El resultado ha sido el esperado probablemente por las filas socialistas: empujar al PP a las cercanías de Vox de modo que se fundan los perfiles de ambos partidos y quede claro así lo que están buscando desde el Gobierno a partir del minuto uno de su conformación: abrir una brecha insalvable entre dos trincheras.
A este lado, los progresistas, los buenos; al otro lado la caverna, las derechas, da igual cuáles sean sus siglas, los retrógrados y crispadores, cuyo único objetivo político en este momento es impedir que el Gobierno eche a andar e incendiar el clima social con sus ataques desmedidos y sus aspavientos.

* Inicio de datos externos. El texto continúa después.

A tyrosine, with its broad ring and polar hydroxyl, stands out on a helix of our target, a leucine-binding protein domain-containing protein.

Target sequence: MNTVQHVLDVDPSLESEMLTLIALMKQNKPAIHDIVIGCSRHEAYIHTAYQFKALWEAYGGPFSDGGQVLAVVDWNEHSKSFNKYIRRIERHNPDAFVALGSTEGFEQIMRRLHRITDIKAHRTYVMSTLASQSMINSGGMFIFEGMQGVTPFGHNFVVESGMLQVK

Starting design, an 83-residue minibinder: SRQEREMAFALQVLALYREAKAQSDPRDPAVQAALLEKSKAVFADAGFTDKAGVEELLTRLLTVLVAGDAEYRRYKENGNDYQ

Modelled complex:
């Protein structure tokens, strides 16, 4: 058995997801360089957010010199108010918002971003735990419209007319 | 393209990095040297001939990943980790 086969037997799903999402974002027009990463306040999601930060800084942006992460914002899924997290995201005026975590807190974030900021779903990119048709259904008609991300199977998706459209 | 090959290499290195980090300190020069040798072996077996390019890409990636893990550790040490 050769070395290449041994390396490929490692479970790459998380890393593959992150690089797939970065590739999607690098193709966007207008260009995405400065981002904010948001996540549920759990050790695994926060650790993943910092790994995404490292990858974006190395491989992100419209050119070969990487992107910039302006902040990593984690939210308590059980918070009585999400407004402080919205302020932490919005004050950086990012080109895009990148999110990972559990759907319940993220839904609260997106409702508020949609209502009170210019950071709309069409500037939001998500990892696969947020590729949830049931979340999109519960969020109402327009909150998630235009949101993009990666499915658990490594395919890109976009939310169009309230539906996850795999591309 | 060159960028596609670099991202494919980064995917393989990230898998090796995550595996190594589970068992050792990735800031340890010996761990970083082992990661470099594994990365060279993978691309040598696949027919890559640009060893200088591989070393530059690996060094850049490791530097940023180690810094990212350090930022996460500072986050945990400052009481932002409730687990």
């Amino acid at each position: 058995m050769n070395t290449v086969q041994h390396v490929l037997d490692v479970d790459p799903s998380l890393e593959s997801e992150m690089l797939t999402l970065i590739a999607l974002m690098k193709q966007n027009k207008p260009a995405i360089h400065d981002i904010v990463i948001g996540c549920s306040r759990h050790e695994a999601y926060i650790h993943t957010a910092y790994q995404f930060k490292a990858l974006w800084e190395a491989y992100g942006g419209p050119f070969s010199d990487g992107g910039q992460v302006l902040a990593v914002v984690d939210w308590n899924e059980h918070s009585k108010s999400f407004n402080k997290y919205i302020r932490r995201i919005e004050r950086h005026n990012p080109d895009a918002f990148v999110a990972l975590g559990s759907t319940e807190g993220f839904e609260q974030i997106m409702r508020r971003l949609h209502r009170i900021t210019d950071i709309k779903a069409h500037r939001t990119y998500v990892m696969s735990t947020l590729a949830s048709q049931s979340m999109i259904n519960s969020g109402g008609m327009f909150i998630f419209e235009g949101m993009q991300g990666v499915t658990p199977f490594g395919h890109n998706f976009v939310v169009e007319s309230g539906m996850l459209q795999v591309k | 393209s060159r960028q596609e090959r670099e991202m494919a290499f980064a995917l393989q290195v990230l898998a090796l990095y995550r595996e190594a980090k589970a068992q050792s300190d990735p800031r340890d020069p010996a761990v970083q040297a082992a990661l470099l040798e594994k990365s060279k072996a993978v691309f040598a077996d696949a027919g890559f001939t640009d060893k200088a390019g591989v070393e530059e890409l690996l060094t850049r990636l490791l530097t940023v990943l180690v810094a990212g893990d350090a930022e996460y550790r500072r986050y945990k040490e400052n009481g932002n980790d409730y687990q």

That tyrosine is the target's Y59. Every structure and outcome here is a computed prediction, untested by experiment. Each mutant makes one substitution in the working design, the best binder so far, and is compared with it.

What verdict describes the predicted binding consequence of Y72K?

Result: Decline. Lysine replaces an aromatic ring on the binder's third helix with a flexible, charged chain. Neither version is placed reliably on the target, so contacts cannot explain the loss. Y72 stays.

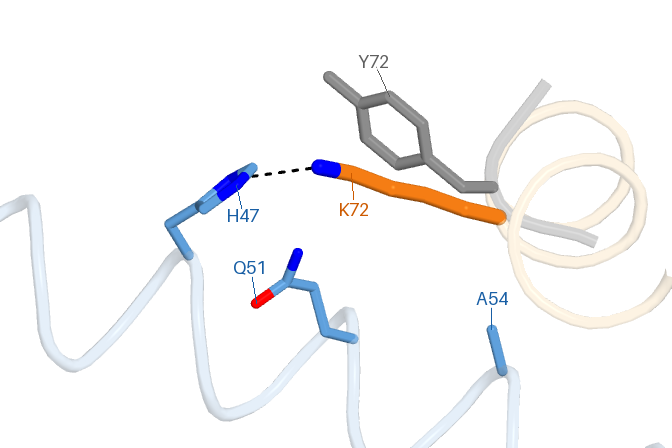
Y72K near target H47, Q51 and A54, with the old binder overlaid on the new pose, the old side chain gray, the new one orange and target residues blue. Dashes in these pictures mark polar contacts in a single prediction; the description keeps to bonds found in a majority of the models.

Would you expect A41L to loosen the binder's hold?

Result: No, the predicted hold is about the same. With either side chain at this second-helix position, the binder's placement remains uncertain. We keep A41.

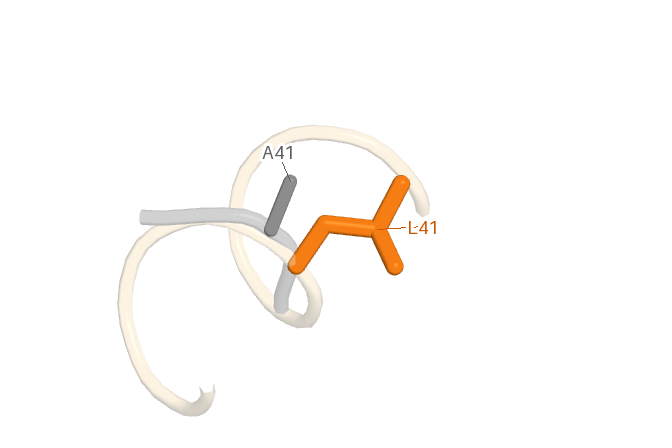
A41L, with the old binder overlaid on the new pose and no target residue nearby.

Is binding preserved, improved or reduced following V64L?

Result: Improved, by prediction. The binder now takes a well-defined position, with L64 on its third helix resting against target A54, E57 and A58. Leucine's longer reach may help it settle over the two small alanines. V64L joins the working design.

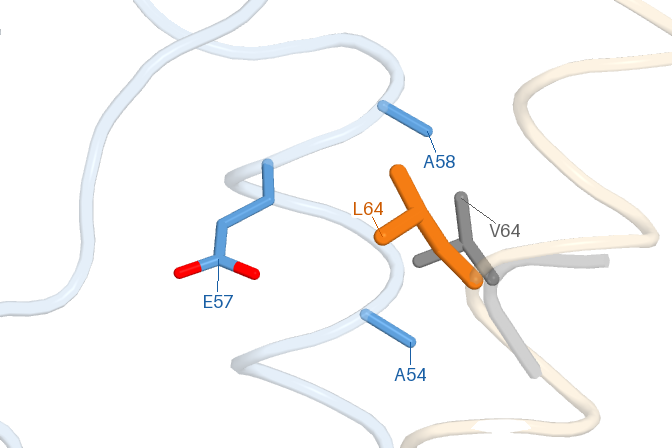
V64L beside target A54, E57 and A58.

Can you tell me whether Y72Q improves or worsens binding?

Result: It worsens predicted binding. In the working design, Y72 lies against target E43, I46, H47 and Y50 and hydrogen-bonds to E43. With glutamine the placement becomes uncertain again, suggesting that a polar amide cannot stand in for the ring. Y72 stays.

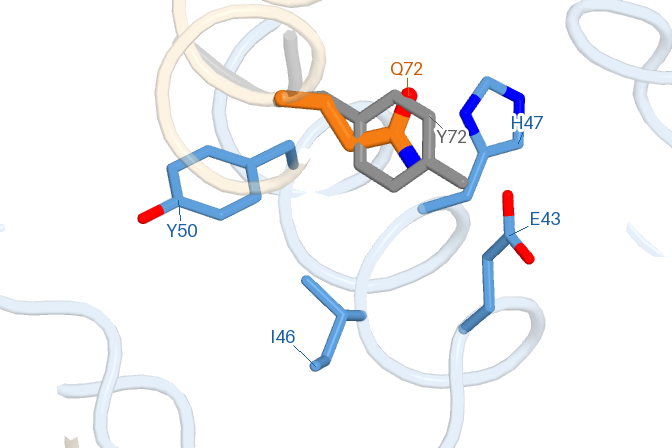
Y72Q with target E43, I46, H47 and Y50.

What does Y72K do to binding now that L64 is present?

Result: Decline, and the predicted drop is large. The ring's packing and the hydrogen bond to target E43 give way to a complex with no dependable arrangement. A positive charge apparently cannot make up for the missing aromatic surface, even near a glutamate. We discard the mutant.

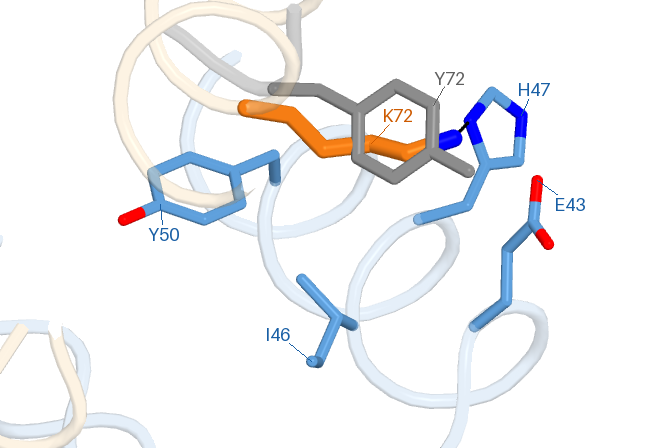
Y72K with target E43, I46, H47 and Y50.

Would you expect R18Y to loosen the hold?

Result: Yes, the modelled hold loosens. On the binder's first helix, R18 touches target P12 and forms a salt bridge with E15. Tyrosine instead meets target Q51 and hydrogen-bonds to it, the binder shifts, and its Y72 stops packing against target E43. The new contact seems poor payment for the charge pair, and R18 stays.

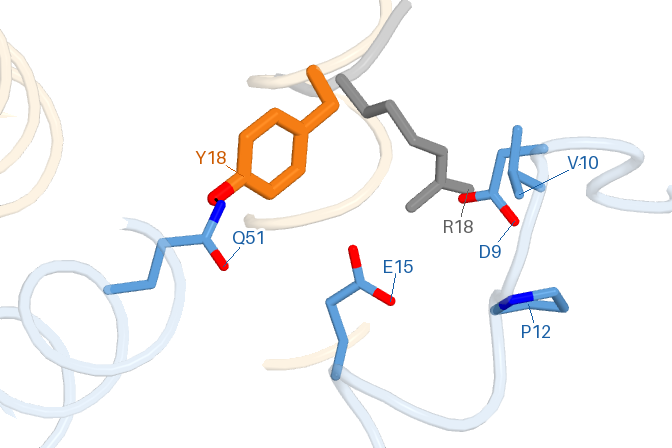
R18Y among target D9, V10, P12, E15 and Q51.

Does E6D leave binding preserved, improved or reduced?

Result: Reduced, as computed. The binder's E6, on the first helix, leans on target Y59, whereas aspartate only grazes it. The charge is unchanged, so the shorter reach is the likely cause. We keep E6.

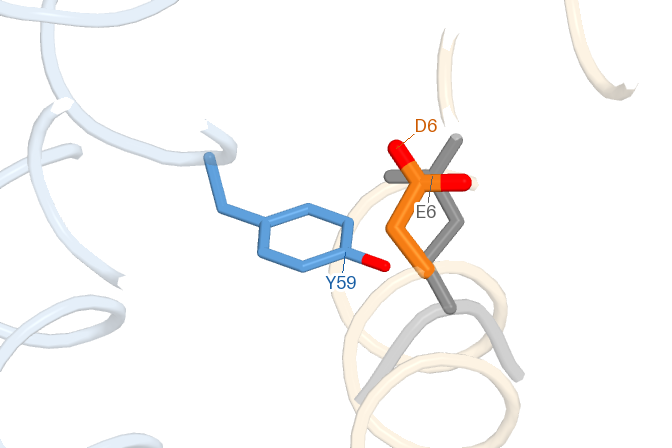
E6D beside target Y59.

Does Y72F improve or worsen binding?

En esa distribución del espacio político se siente cómodo el Gobierno, porque puede afrontar los numerosos y muy graves problemas que se alzan en su camino sin tener que dedicar grandes esfuerzos en convencer a la opinión pública de la falta de fundamento de la reclamaciones o acusaciones de la oposición.
El PP necesita otra manera de encarar su enfrentamiento con el Gobierno si quiere evitar que su futuro esté en entredicho
Desde el momento en que se estableciera en la opinión pública que el PP, Ciudadanos y Vox hablan todos desde la caverna el mismo lenguaje, esos partidos estarían cargando con un gravísimo pecado original que les desacreditaría de principio. Ése es el juego que se le ha visto al Gobierno desde el primer momento y no se explica por qué razón el señor Casado se ha lanzado a avivar esa estrategia adoptando un lenguaje y un tono del todo impropios de un partido de la derecha moderada, que es lo que se supone que quiere ser. El Partido Popular necesita otra manera de encarar su enfrentamiento con el Gobierno de coalición de PSOE y Podemos si quiere evitar que su futuro esté en entredicho.
De otro modo, dará argumentos a quienes insisten en colocar a su partido en tal proximidad con Vox que los convierten en indistinguibles. Y eso no le conviene al PP si lo que pretende, que parece que sí, es distanciarse de los de Santiago Abascal, cuya estrategia es hacerse notar cuanto más mejor y empujar a Casado y a Arrimadas en el rincón de la "derechita cobarde", y por lo tanto inútil a los ojos de tanto votante cabreado que tan buenos resultados electorales le ha dado en las últimas elecciones.
Una torpeza evidente la del presidente del PP.
Me decía insistentemente Felipe González hace ya muchos años que en materia de moral y costumbres "un gobierno no debería nunca imponer por ley algo que no fuera comúnmente comprendido y compartido por la mayoría social de un país" porque este es un terreno resbaladizo en el que no conviene intervenir políticamente si no se cumplen esas condiciones.